Records drawn from a dataset
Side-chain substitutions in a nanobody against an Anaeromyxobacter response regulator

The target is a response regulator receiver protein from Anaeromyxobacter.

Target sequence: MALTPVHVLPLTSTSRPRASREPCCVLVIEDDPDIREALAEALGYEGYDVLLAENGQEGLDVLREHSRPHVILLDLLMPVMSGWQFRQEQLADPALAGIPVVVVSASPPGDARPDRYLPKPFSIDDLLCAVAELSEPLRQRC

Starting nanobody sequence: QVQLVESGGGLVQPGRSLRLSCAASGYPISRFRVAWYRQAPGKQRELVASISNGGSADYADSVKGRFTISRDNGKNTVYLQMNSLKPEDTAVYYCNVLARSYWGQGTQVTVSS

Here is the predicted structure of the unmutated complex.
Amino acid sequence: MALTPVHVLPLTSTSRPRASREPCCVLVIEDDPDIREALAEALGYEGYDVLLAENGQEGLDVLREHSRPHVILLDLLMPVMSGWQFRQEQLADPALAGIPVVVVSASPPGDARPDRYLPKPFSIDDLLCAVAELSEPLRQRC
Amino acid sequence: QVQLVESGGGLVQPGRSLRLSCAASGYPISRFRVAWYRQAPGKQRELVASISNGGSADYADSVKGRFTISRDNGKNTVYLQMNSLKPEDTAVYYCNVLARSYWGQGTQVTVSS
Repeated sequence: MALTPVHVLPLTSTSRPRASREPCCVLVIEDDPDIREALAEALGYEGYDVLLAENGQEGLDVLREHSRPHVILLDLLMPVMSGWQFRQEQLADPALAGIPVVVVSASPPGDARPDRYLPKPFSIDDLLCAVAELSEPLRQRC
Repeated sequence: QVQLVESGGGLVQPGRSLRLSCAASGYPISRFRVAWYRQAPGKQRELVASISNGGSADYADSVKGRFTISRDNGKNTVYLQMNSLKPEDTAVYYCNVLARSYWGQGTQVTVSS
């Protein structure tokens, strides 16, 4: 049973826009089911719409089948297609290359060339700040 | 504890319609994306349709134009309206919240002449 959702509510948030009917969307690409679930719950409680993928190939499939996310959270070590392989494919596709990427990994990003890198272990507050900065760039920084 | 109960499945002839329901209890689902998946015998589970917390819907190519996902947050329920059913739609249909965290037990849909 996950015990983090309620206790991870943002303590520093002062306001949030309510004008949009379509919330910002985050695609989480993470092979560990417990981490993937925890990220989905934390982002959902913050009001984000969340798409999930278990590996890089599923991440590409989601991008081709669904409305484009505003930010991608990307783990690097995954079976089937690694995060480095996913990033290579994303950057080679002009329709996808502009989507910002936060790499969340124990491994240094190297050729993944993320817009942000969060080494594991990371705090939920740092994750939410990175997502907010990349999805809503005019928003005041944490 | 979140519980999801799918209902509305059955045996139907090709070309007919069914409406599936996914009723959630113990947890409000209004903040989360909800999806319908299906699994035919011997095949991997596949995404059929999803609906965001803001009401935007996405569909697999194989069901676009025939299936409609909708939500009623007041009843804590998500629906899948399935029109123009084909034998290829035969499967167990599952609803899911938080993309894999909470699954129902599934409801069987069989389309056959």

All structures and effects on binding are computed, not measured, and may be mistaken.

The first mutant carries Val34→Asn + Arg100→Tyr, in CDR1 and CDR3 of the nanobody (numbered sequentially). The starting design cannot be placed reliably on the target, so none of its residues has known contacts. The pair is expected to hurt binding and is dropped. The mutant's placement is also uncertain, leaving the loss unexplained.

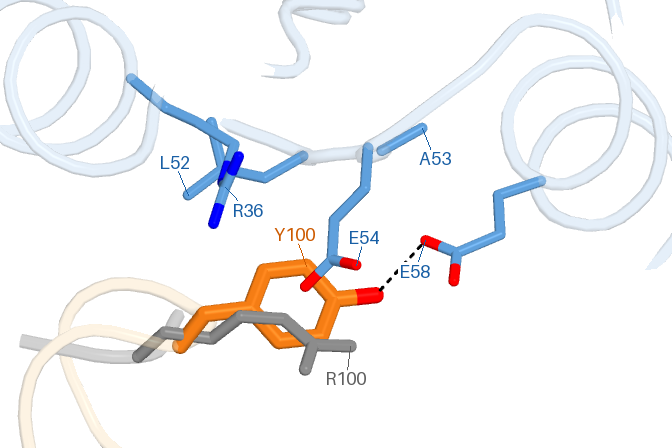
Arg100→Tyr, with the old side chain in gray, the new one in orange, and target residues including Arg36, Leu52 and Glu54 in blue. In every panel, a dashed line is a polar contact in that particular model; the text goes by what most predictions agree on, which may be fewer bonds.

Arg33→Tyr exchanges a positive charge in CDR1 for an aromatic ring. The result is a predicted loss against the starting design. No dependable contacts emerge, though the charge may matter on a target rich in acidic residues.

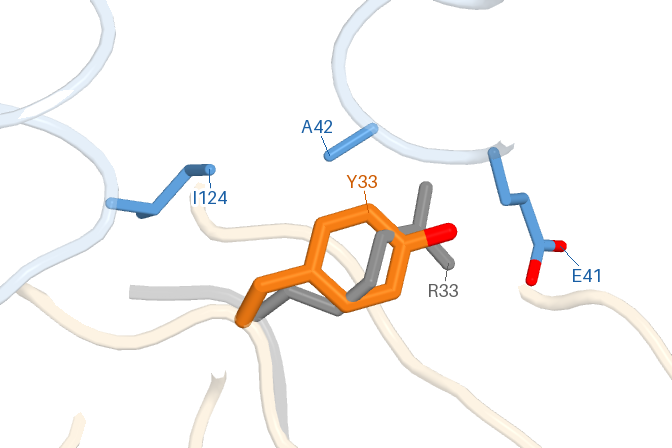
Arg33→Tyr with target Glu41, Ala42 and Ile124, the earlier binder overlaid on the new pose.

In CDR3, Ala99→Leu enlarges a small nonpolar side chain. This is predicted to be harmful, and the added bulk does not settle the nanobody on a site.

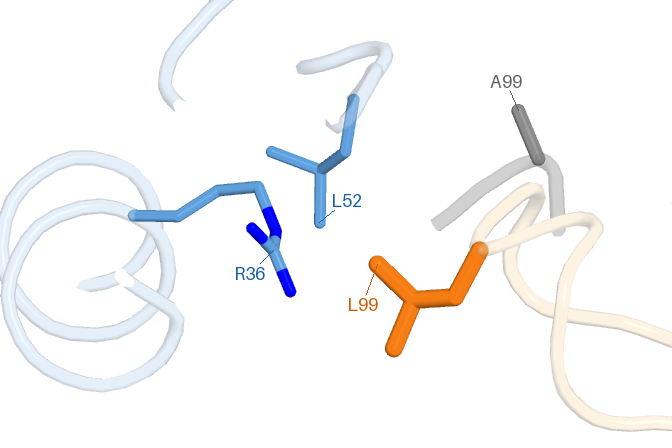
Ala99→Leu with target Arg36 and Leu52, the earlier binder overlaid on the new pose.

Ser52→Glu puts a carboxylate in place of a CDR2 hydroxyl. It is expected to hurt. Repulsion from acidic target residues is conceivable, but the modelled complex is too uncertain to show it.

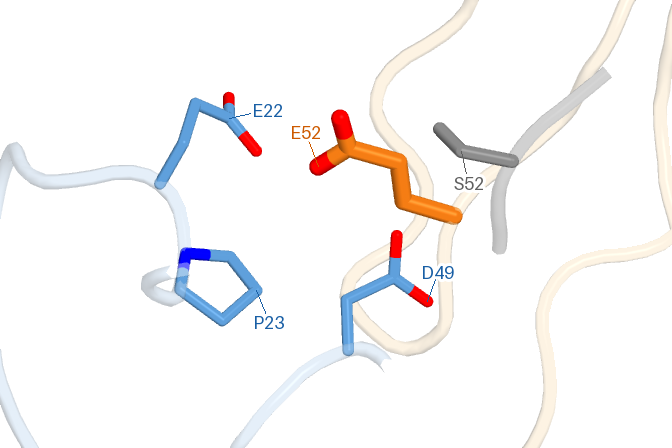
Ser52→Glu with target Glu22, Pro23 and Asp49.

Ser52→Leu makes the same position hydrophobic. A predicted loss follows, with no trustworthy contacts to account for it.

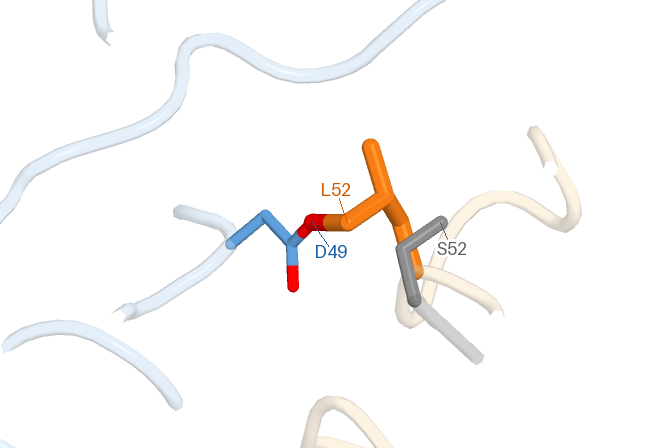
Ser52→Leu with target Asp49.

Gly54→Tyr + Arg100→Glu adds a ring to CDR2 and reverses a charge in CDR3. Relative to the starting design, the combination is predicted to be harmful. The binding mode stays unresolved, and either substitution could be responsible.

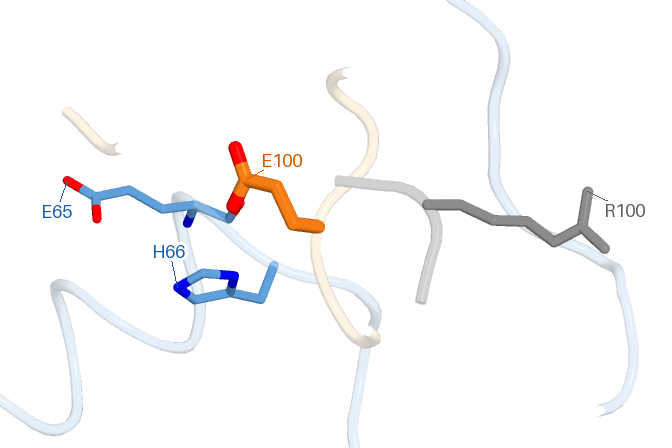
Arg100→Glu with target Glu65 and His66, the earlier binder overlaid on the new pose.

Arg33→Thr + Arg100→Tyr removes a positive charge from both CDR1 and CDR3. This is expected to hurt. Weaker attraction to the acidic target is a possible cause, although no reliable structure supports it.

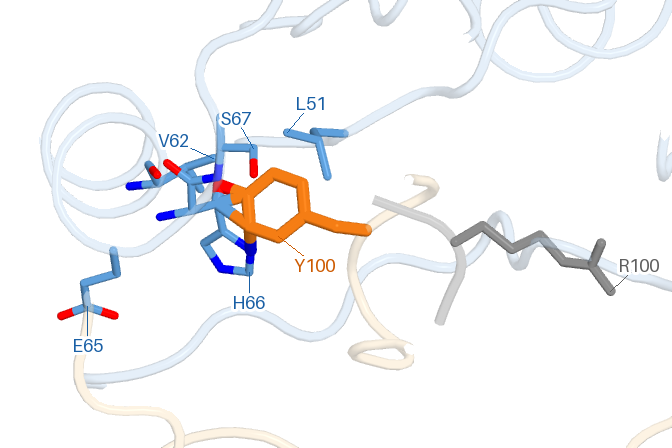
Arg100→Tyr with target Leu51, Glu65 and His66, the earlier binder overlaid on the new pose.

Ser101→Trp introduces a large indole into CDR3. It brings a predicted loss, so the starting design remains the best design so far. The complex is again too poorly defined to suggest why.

What to do
Check each line in the entries above for the string "regulator", then give the number of matching lines alone.

Response area
2